(Supplied data)

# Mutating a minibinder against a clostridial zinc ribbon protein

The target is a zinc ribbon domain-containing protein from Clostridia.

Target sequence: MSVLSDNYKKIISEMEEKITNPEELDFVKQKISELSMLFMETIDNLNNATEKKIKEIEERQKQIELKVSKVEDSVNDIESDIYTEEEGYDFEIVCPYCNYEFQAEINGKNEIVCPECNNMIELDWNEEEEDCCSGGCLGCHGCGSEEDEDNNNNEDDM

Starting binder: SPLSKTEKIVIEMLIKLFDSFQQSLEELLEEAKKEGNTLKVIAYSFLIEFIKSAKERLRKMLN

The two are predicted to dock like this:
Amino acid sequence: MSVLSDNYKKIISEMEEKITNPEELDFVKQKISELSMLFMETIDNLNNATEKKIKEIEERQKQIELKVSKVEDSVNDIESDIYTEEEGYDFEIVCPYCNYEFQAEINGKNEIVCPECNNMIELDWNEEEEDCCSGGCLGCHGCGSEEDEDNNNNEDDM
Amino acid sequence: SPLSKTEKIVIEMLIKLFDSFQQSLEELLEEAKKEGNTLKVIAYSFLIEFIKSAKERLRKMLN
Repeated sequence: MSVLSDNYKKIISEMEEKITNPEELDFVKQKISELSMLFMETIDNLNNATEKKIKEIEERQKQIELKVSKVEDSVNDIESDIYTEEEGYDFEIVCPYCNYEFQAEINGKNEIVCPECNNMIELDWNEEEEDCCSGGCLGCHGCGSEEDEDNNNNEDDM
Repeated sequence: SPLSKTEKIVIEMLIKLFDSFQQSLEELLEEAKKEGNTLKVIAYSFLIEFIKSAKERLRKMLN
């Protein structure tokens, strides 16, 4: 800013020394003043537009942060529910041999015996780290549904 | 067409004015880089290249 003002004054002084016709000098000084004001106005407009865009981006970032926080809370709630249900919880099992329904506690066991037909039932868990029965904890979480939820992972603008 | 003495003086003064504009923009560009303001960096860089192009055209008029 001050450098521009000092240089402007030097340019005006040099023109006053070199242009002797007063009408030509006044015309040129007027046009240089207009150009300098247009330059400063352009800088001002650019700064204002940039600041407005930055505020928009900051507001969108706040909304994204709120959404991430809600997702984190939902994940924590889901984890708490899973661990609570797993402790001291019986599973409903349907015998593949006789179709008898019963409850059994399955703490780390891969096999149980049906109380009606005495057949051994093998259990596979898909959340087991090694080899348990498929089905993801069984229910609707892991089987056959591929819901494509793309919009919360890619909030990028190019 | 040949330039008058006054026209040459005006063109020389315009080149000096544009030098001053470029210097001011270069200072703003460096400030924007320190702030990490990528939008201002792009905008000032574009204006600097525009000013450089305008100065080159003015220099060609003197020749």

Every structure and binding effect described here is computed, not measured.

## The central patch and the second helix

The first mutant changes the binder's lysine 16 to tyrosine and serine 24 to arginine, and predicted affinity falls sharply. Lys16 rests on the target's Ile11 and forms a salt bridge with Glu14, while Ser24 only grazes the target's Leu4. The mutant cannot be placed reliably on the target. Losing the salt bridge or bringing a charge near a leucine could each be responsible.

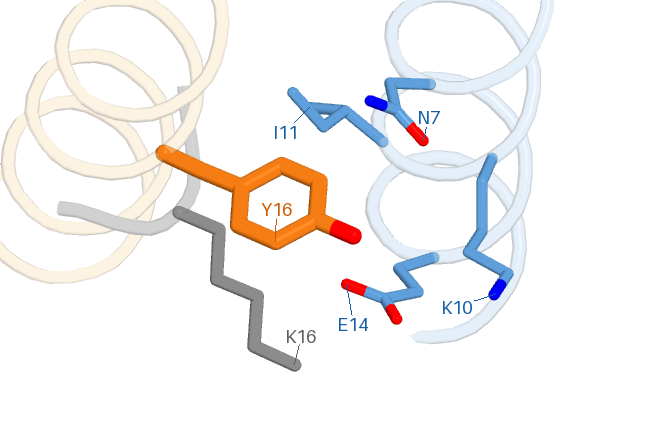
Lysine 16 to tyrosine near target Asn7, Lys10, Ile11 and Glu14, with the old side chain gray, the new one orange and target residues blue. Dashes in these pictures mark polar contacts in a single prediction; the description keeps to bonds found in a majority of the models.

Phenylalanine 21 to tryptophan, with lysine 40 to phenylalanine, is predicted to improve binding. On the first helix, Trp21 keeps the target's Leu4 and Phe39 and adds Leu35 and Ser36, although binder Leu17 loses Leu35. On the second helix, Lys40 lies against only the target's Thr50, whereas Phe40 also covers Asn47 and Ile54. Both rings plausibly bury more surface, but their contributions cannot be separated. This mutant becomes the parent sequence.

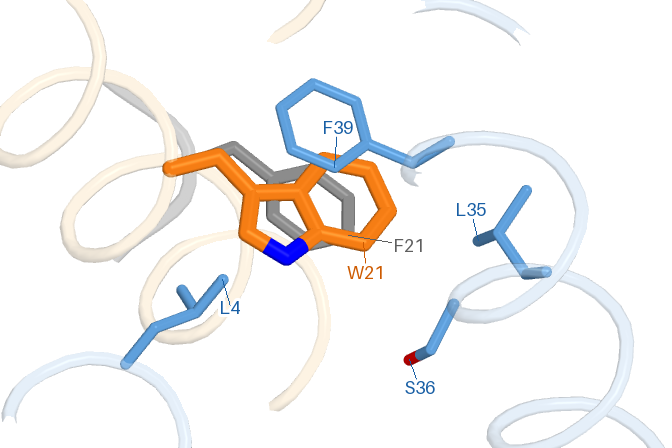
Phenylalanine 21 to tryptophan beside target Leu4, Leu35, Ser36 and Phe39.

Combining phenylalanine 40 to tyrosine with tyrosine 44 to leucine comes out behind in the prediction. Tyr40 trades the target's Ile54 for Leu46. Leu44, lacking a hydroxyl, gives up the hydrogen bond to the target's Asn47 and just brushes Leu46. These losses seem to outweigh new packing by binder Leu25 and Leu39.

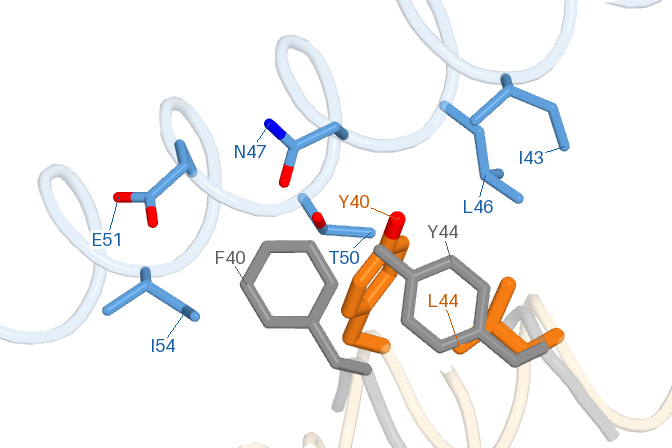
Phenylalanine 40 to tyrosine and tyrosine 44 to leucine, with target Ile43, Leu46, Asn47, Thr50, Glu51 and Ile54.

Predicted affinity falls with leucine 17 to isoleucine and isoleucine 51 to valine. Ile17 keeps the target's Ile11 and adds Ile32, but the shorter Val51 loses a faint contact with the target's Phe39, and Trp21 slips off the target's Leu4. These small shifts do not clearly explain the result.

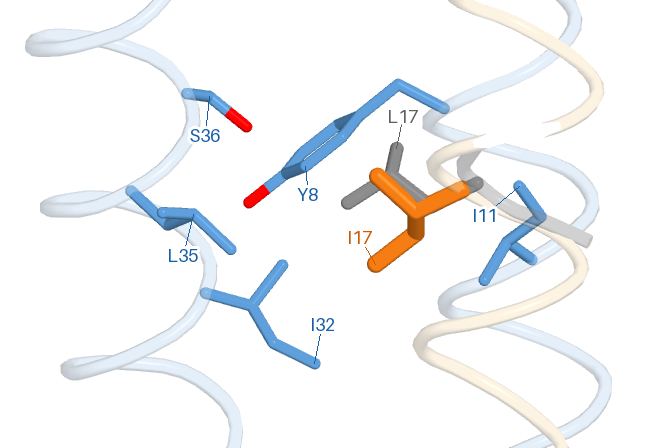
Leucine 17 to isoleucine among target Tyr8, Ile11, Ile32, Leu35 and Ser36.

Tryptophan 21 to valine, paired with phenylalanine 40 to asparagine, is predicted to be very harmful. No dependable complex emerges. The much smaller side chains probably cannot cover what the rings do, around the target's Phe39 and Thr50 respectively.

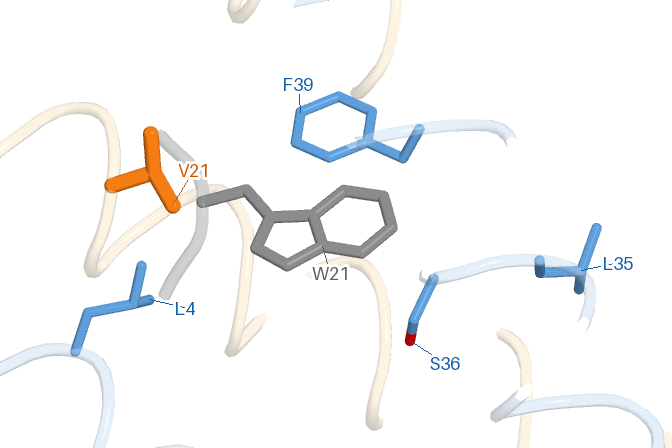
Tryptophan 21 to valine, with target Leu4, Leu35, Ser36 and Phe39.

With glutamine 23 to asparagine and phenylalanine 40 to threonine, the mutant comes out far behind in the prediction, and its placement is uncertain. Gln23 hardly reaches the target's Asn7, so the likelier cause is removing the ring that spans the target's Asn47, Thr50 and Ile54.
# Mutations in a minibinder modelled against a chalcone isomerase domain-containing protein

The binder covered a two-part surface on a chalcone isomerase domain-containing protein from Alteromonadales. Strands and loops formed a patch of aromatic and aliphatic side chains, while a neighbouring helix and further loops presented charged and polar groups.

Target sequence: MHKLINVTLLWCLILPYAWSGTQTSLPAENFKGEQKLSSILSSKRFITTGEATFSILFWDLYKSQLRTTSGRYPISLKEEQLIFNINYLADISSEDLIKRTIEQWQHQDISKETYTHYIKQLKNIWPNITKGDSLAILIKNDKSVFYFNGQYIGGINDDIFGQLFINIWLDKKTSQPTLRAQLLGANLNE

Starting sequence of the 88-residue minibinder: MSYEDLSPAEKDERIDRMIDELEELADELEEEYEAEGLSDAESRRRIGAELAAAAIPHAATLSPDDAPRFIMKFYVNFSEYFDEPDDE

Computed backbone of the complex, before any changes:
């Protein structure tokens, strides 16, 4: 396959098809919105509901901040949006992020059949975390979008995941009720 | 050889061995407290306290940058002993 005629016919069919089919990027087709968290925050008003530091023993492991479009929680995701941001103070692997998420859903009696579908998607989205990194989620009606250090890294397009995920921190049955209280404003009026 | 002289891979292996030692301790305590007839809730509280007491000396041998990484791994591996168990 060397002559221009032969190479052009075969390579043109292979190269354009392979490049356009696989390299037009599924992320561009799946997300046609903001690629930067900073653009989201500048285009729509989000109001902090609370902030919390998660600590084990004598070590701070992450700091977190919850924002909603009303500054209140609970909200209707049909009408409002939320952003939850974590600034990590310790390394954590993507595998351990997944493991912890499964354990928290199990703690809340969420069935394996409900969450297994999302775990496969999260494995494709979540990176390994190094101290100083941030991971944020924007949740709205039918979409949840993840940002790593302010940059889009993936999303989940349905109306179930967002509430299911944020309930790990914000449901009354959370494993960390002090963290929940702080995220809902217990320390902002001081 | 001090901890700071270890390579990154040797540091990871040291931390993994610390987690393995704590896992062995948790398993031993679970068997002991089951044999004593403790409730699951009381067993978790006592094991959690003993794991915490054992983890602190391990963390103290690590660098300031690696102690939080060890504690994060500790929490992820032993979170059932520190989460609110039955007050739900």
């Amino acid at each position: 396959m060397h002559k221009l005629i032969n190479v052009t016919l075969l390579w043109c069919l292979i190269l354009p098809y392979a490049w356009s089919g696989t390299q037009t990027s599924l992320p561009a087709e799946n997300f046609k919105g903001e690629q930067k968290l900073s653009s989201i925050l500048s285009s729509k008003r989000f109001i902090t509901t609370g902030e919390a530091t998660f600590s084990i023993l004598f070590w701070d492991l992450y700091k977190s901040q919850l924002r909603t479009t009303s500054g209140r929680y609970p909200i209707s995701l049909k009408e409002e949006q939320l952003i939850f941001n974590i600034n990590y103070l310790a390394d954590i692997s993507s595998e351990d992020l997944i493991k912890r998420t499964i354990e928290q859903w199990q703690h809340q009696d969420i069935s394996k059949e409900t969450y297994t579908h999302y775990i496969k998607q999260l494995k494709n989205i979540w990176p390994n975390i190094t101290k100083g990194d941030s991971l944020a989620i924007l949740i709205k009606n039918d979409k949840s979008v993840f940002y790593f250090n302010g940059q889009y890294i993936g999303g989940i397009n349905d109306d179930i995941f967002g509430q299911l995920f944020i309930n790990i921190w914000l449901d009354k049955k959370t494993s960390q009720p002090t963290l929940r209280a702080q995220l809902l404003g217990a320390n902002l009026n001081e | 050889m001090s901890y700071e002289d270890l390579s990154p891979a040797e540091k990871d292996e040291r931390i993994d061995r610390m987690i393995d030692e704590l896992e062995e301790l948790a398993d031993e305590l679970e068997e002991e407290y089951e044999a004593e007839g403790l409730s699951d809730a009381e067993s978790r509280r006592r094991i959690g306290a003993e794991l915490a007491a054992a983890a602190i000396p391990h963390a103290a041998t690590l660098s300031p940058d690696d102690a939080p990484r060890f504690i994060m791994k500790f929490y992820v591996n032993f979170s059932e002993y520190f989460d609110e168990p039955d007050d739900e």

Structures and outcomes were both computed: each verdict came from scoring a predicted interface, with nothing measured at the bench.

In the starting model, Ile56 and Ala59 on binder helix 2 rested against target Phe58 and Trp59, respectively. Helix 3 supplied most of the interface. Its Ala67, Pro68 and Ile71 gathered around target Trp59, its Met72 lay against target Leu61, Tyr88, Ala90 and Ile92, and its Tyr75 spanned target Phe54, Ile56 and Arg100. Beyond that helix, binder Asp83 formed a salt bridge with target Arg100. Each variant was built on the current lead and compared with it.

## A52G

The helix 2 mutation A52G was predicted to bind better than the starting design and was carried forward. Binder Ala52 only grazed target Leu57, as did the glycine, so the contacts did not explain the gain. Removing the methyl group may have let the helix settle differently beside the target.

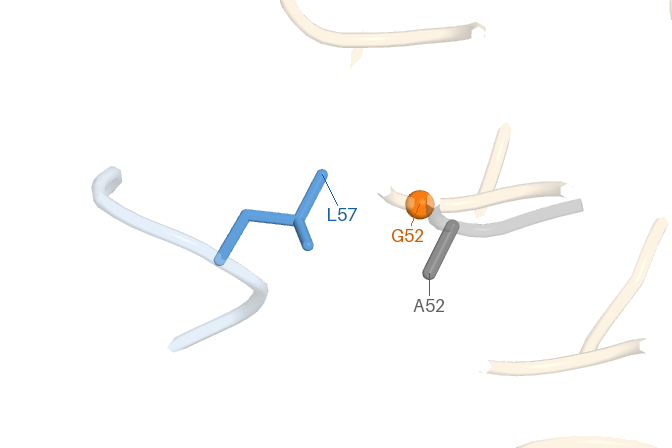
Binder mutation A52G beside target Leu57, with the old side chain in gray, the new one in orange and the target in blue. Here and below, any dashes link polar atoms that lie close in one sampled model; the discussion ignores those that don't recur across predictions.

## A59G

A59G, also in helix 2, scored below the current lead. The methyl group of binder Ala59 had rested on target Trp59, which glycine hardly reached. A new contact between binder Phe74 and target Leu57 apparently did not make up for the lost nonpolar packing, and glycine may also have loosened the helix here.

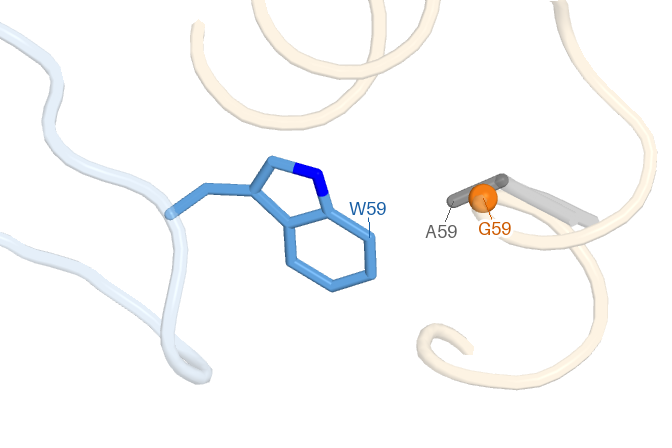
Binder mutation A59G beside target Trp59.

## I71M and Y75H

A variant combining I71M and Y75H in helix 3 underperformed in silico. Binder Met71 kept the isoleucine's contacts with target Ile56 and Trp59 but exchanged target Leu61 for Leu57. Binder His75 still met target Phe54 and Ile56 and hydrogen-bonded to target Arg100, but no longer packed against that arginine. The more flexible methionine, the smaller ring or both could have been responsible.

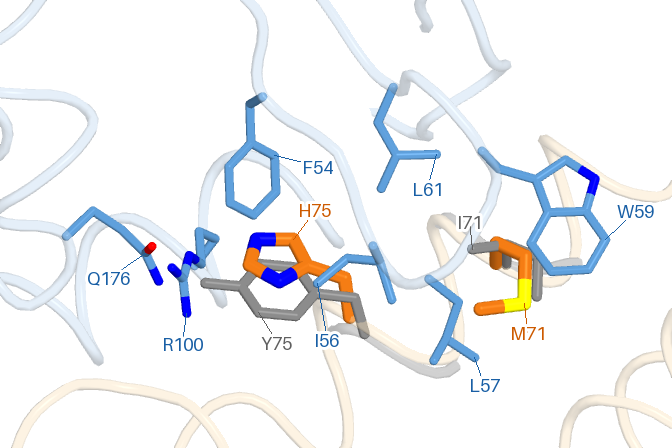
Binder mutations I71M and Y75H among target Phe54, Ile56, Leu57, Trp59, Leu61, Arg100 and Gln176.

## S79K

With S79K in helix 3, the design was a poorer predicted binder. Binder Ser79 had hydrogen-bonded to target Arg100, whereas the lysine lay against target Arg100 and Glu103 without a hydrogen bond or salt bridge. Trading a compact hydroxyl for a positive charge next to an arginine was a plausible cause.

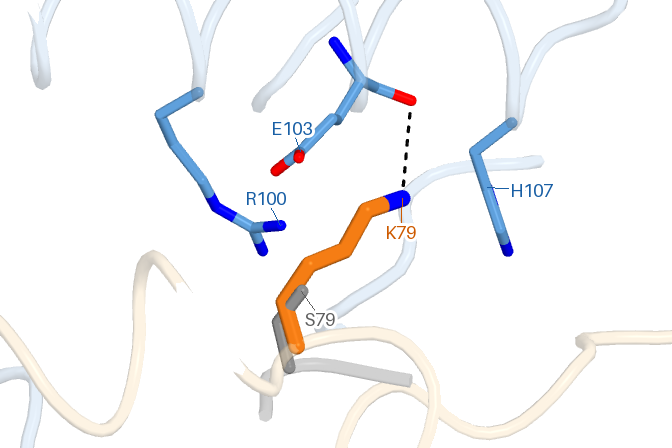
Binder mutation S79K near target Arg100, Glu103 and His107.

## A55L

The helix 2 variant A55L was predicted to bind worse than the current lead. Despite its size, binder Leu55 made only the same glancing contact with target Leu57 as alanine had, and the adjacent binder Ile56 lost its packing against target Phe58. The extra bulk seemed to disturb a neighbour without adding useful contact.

(End Supplied data)

#### [To do]
The lines above, starting at the one with "The target is" and ending at the one with "The two are", are the only ones to return, exactly as written.

#### [Output for this exercise]
The target is a zinc ribbon domain-containing protein from Clostridia.

Target sequence: MSVLSDNYKKIISEMEEKITNPEELDFVKQKISELSMLFMETIDNLNNATEKKIKEIEERQKQIELKVSKVEDSVNDIESDIYTEEEGYDFEIVCPYCNYEFQAEINGKNEIVCPECNNMIELDWNEEEEDCCSGGCLGCHGCGSEEDEDNNNNEDDM

Starting binder: SPLSKTEKIVIEMLIKLFDSFQQSLEELLEEAKKEGNTLKVIAYSFLIEFIKSAKERLRKMLN

The two are predicted to dock like this:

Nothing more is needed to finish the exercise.